**PROMPT:** Show all lines below holding the string "against".

(DATA Opens)

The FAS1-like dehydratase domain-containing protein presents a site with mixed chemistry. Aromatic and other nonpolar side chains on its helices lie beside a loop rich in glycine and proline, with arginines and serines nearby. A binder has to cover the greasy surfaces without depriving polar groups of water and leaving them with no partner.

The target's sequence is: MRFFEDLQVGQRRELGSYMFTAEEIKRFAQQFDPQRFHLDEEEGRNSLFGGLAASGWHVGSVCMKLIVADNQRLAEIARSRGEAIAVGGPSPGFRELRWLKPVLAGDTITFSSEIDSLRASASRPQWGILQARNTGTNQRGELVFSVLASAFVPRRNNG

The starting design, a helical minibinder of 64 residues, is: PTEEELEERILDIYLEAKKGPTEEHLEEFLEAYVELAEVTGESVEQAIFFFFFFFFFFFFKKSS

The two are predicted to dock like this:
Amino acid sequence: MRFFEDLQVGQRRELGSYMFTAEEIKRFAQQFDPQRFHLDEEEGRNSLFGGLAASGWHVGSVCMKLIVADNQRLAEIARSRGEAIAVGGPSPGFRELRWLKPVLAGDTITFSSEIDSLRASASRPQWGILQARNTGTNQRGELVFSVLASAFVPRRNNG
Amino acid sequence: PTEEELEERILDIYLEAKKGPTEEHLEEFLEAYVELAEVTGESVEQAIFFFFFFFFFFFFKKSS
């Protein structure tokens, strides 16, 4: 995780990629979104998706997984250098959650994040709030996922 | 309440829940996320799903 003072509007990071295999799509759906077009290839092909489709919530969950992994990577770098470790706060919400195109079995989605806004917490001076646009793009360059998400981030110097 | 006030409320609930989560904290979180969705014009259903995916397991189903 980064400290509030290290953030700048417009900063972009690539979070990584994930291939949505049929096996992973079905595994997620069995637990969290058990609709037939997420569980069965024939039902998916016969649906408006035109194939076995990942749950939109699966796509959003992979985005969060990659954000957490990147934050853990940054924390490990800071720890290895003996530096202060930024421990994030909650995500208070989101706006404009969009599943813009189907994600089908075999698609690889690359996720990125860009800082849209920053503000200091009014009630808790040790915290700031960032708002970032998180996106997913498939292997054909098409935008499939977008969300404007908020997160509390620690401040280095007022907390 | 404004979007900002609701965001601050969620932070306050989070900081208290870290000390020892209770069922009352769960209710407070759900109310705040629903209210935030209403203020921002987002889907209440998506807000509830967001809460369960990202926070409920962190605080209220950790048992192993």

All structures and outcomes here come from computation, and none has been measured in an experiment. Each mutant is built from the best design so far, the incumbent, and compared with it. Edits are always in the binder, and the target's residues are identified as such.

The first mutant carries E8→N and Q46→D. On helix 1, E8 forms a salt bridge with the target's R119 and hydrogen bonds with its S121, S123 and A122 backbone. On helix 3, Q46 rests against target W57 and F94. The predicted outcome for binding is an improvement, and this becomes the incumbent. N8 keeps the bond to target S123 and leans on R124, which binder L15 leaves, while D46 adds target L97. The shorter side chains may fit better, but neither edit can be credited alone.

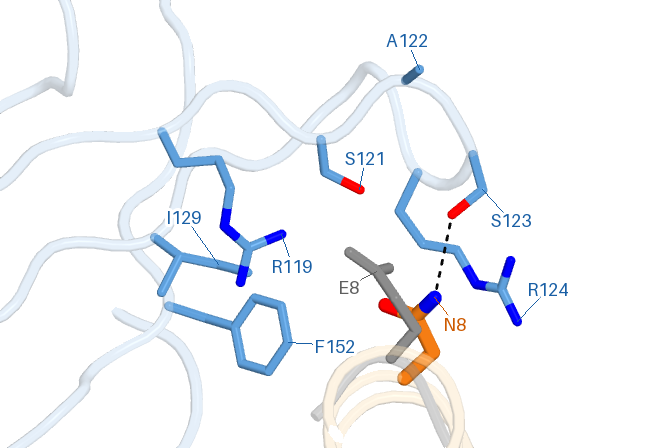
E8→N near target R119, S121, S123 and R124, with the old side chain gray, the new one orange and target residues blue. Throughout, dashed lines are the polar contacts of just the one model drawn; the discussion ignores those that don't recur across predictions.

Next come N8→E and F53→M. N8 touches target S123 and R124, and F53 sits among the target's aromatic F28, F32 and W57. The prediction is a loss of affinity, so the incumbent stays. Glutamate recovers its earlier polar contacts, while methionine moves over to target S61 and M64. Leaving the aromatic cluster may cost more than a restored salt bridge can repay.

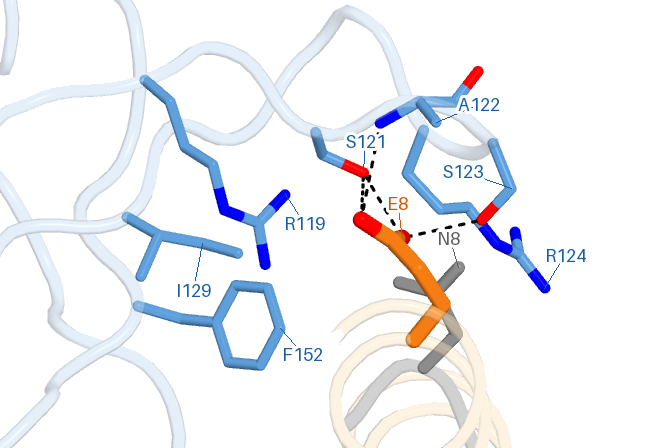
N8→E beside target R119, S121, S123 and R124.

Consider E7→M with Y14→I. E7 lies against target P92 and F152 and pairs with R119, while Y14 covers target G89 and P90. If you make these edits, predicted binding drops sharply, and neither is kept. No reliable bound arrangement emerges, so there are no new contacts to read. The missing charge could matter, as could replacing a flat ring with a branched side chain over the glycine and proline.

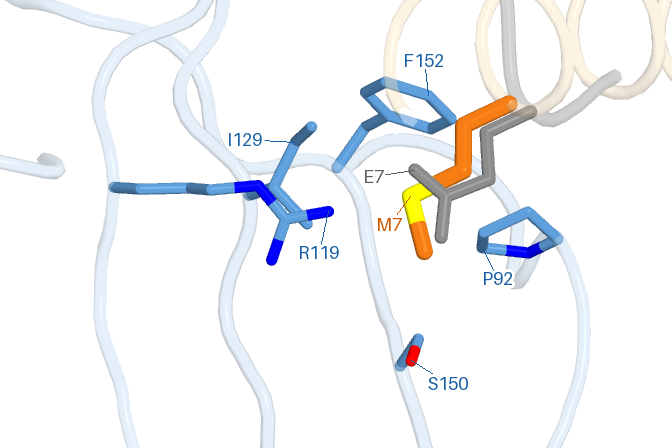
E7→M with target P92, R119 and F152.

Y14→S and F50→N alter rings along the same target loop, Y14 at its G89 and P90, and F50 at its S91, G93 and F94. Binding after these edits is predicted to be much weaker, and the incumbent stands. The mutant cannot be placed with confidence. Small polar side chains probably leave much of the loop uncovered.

(DATA Closes)

**EXPECTED ANSWER:**
The first mutant carries E8→N and Q46→D. On helix 1, E8 forms a salt bridge with the target's R119 and hydrogen bonds with its S121, S123 and A122 backbone. On helix 3, Q46 rests against target W57 and F94. The predicted outcome for binding is an improvement, and this becomes the incumbent. N8 keeps the bond to target S123 and leans on R124, which binder L15 leaves, while D46 adds target L97. The shorter side chains may fit better, but neither edit can be credited alone.
Consider E7→M with Y14→I. E7 lies against target P92 and F152 and pairs with R119, while Y14 covers target G89 and P90. If you make these edits, predicted binding drops sharply, and neither is kept. No reliable bound arrangement emerges, so there are no new contacts to read. The missing charge could matter, as could replacing a flat ring with a branched side chain over the glycine and proline.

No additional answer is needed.